Exercise description |
Reproduce each entry below exactly, without omitting any.

Records from a data collection |
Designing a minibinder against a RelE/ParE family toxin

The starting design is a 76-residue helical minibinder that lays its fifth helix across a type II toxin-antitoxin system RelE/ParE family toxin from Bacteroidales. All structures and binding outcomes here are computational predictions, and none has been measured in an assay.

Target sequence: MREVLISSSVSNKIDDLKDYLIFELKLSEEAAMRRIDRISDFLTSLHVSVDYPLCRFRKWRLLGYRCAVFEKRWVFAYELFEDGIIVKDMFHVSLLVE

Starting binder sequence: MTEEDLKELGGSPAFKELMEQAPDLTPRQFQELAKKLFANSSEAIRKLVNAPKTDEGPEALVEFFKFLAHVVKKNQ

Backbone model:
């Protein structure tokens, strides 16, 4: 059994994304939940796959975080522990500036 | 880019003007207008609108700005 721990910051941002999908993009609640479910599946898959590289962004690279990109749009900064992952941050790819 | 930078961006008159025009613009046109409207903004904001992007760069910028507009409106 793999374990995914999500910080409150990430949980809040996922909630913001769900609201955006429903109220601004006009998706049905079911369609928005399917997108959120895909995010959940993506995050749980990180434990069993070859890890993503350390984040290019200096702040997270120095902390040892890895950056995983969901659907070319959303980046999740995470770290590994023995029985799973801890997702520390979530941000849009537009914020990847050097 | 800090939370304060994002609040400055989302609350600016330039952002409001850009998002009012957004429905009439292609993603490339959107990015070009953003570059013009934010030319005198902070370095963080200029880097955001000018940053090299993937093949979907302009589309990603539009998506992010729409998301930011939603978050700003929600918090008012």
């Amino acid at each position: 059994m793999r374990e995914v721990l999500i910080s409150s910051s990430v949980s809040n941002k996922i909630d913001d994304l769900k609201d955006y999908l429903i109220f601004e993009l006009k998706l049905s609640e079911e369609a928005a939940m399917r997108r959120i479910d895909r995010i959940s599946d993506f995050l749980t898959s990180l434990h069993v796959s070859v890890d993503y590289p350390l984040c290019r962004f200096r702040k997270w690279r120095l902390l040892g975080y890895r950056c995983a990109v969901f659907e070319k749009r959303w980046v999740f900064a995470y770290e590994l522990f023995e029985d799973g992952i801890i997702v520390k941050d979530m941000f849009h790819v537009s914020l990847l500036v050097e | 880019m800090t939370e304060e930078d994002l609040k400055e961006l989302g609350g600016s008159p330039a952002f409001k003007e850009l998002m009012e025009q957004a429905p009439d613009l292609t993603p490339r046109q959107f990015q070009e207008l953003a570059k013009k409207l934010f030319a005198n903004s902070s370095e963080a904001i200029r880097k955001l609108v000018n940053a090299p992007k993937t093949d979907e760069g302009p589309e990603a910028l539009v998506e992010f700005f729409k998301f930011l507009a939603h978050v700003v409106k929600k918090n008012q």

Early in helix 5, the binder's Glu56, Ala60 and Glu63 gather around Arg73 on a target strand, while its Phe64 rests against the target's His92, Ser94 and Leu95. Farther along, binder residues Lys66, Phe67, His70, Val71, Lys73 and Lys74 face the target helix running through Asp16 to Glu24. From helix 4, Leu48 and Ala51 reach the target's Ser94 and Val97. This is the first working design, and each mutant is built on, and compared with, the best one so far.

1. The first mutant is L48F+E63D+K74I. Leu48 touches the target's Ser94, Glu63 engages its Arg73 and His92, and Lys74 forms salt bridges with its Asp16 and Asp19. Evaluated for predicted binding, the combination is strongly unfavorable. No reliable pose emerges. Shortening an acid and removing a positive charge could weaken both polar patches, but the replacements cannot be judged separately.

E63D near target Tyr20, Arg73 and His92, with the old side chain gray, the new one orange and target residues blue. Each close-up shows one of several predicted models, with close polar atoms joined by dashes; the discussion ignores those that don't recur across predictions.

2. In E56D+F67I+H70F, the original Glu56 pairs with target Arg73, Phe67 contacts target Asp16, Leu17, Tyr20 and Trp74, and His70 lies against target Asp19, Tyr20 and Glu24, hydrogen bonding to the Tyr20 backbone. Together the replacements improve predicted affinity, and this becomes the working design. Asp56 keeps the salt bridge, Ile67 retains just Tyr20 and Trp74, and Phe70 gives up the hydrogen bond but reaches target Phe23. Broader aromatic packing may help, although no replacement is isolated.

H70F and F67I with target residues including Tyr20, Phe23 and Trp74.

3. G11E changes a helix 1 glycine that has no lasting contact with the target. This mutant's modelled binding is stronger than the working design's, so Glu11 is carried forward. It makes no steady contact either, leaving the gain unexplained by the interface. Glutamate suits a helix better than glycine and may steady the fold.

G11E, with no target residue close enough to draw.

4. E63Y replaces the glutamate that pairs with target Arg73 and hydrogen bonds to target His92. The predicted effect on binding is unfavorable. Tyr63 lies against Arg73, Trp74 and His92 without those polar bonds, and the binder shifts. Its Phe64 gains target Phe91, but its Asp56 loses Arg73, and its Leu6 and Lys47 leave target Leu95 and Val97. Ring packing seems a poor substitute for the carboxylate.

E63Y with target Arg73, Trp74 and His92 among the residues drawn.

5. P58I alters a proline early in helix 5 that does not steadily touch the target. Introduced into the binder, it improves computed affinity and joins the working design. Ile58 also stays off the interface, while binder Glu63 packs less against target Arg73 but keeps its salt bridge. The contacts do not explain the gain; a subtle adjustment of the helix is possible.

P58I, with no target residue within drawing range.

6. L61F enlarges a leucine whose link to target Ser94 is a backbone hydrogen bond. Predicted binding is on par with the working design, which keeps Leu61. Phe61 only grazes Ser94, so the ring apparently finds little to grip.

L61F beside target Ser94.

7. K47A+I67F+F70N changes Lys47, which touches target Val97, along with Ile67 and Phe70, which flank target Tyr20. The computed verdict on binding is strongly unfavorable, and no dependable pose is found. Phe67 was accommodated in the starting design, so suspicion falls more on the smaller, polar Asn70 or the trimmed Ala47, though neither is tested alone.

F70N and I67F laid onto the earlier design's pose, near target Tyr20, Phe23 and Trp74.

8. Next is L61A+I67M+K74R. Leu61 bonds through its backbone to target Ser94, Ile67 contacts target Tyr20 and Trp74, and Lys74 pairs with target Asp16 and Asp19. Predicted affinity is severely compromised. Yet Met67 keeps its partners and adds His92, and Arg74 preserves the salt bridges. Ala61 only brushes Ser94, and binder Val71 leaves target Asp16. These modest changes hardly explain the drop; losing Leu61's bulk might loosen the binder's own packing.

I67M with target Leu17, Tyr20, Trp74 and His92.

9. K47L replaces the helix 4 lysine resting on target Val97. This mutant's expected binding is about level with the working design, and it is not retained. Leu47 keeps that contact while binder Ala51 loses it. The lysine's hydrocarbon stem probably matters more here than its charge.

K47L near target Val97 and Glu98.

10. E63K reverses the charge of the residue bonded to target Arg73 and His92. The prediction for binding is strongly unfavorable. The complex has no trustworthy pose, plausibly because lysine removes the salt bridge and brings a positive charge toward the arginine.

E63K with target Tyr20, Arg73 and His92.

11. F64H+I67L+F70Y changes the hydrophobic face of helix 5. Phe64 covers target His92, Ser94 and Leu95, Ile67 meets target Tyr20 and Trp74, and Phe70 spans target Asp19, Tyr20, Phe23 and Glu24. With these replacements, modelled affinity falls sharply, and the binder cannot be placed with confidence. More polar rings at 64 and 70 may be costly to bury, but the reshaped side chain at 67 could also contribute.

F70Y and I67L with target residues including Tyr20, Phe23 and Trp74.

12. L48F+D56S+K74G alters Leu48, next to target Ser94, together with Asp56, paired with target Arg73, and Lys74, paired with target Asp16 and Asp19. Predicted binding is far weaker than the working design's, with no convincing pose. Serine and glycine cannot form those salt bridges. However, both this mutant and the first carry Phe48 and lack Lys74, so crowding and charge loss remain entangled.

Response to this task |
Designing a minibinder against a RelE/ParE family toxin

The starting design is a 76-residue helical minibinder that lays its fifth helix across a type II toxin-antitoxin system RelE/ParE family toxin from Bacteroidales. All structures and binding outcomes here are computational predictions, and none has been measured in an assay.

Target sequence: MREVLISSSVSNKIDDLKDYLIFELKLSEEAAMRRIDRISDFLTSLHVSVDYPLCRFRKWRLLGYRCAVFEKRWVFAYELFEDGIIVKDMFHVSLLVE

Starting binder sequence: MTEEDLKELGGSPAFKELMEQAPDLTPRQFQELAKKLFANSSEAIRKLVNAPKTDEGPEALVEFFKFLAHVVKKNQ

Backbone model:
């Protein structure tokens, strides 16, 4: 059994994304939940796959975080522990500036 | 880019003007207008609108700005 721990910051941002999908993009609640479910599946898959590289962004690279990109749009900064992952941050790819 | 930078961006008159025009613009046109409207903004904001992007760069910028507009409106 793999374990995914999500910080409150990430949980809040996922909630913001769900609201955006429903109220601004006009998706049905079911369609928005399917997108959120895909995010959940993506995050749980990180434990069993070859890890993503350390984040290019200096702040997270120095902390040892890895950056995983969901659907070319959303980046999740995470770290590994023995029985799973801890997702520390979530941000849009537009914020990847050097 | 800090939370304060994002609040400055989302609350600016330039952002409001850009998002009012957004429905009439292609993603490339959107990015070009953003570059013009934010030319005198902070370095963080200029880097955001000018940053090299993937093949979907302009589309990603539009998506992010729409998301930011939603978050700003929600918090008012």
């Amino acid at each position: 059994m793999r374990e995914v721990l999500i910080s409150s910051s990430v949980s809040n941002k996922i909630d913001d994304l769900k609201d955006y999908l429903i109220f601004e993009l006009k998706l049905s609640e079911e369609a928005a939940m399917r997108r959120i479910d895909r995010i959940s599946d993506f995050l749980t898959s990180l434990h069993v796959s070859v890890d993503y590289p350390l984040c290019r962004f200096r702040k997270w690279r120095l902390l040892g975080y890895r950056c995983a990109v969901f659907e070319k749009r959303w980046v999740f900064a995470y770290e590994l522990f023995e029985d799973g992952i801890i997702v520390k941050d979530m941000f849009h790819v537009s914020l990847l500036v050097e | 880019m800090t939370e304060e930078d994002l609040k400055e961006l989302g609350g600016s008159p330039a952002f409001k003007e850009l998002m009012e025009q957004a429905p009439d613009l292609t993603p490339r046109q959107f990015q070009e207008l953003a570059k013009k409207l934010f030319a005198n903004s902070s370095e963080a904001i200029r880097k955001l609108v000018n940053a090299p992007k993937t093949d979907e760069g302009p589309e990603a910028l539009v998506e992010f700005f729409k998301f930011l507009a939603h978050v700003v409106k929600k918090n008012q």

Early in helix 5, the binder's Glu56, Ala60 and Glu63 gather around Arg73 on a target strand, while its Phe64 rests against the target's His92, Ser94 and Leu95. Farther along, binder residues Lys66, Phe67, His70, Val71, Lys73 and Lys74 face the target helix running through Asp16 to Glu24. From helix 4, Leu48 and Ala51 reach the target's Ser94 and Val97. This is the first working design, and each mutant is built on, and compared with, the best one so far.

1. The first mutant is L48F+E63D+K74I. Leu48 touches the target's Ser94, Glu63 engages its Arg73 and His92, and Lys74 forms salt bridges with its Asp16 and Asp19. Evaluated for predicted binding, the combination is strongly unfavorable. No reliable pose emerges. Shortening an acid and removing a positive charge could weaken both polar patches, but the replacements cannot be judged separately.

E63D near target Tyr20, Arg73 and His92, with the old side chain gray, the new one orange and target residues blue. Each close-up shows one of several predicted models, with close polar atoms joined by dashes; the discussion ignores those that don't recur across predictions.

2. In E56D+F67I+H70F, the original Glu56 pairs with target Arg73, Phe67 contacts target Asp16, Leu17, Tyr20 and Trp74, and His70 lies against target Asp19, Tyr20 and Glu24, hydrogen bonding to the Tyr20 backbone. Together the replacements improve predicted affinity, and this becomes the working design. Asp56 keeps the salt bridge, Ile67 retains just Tyr20 and Trp74, and Phe70 gives up the hydrogen bond but reaches target Phe23. Broader aromatic packing may help, although no replacement is isolated.

H70F and F67I with target residues including Tyr20, Phe23 and Trp74.

3. G11E changes a helix 1 glycine that has no lasting contact with the target. This mutant's modelled binding is stronger than the working design's, so Glu11 is carried forward. It makes no steady contact either, leaving the gain unexplained by the interface. Glutamate suits a helix better than glycine and may steady the fold.

G11E, with no target residue close enough to draw.

4. E63Y replaces the glutamate that pairs with target Arg73 and hydrogen bonds to target His92. The predicted effect on binding is unfavorable. Tyr63 lies against Arg73, Trp74 and His92 without those polar bonds, and the binder shifts. Its Phe64 gains target Phe91, but its Asp56 loses Arg73, and its Leu6 and Lys47 leave target Leu95 and Val97. Ring packing seems a poor substitute for the carboxylate.

E63Y with target Arg73, Trp74 and His92 among the residues drawn.

5. P58I alters a proline early in helix 5 that does not steadily touch the target. Introduced into the binder, it improves computed affinity and joins the working design. Ile58 also stays off the interface, while binder Glu63 packs less against target Arg73 but keeps its salt bridge. The contacts do not explain the gain; a subtle adjustment of the helix is possible.

P58I, with no target residue within drawing range.

6. L61F enlarges a leucine whose link to target Ser94 is a backbone hydrogen bond. Predicted binding is on par with the working design, which keeps Leu61. Phe61 only grazes Ser94, so the ring apparently finds little to grip.

L61F beside target Ser94.

7. K47A+I67F+F70N changes Lys47, which touches target Val97, along with Ile67 and Phe70, which flank target Tyr20. The computed verdict on binding is strongly unfavorable, and no dependable pose is found. Phe67 was accommodated in the starting design, so suspicion falls more on the smaller, polar Asn70 or the trimmed Ala47, though neither is tested alone.

F70N and I67F laid onto the earlier design's pose, near target Tyr20, Phe23 and Trp74.

8. Next is L61A+I67M+K74R. Leu61 bonds through its backbone to target Ser94, Ile67 contacts target Tyr20 and Trp74, and Lys74 pairs with target Asp16 and Asp19. Predicted affinity is severely compromised. Yet Met67 keeps its partners and adds His92, and Arg74 preserves the salt bridges. Ala61 only brushes Ser94, and binder Val71 leaves target Asp16. These modest changes hardly explain the drop; losing Leu61's bulk might loosen the binder's own packing.

I67M with target Leu17, Tyr20, Trp74 and His92.

9. K47L replaces the helix 4 lysine resting on target Val97. This mutant's expected binding is about level with the working design, and it is not retained. Leu47 keeps that contact while binder Ala51 loses it. The lysine's hydrocarbon stem probably matters more here than its charge.

K47L near target Val97 and Glu98.

10. E63K reverses the charge of the residue bonded to target Arg73 and His92. The prediction for binding is strongly unfavorable. The complex has no trustworthy pose, plausibly because lysine removes the salt bridge and brings a positive charge toward the arginine.

E63K with target Tyr20, Arg73 and His92.

11. F64H+I67L+F70Y changes the hydrophobic face of helix 5. Phe64 covers target His92, Ser94 and Leu95, Ile67 meets target Tyr20 and Trp74, and Phe70 spans target Asp19, Tyr20, Phe23 and Glu24. With these replacements, modelled affinity falls sharply, and the binder cannot be placed with confidence. More polar rings at 64 and 70 may be costly to bury, but the reshaped side chain at 67 could also contribute.

F70Y and I67L with target residues including Tyr20, Phe23 and Trp74.

12. L48F+D56S+K74G alters Leu48, next to target Ser94, together with Asp56, paired with target Arg73, and Lys74, paired with target Asp16 and Asp19. Predicted binding is far weaker than the working design's, with no convincing pose. Serine and glycine cannot form those salt bridges. However, both this mutant and the first carry Phe48 and lack Lys74, so crowding and charge loss remain entangled.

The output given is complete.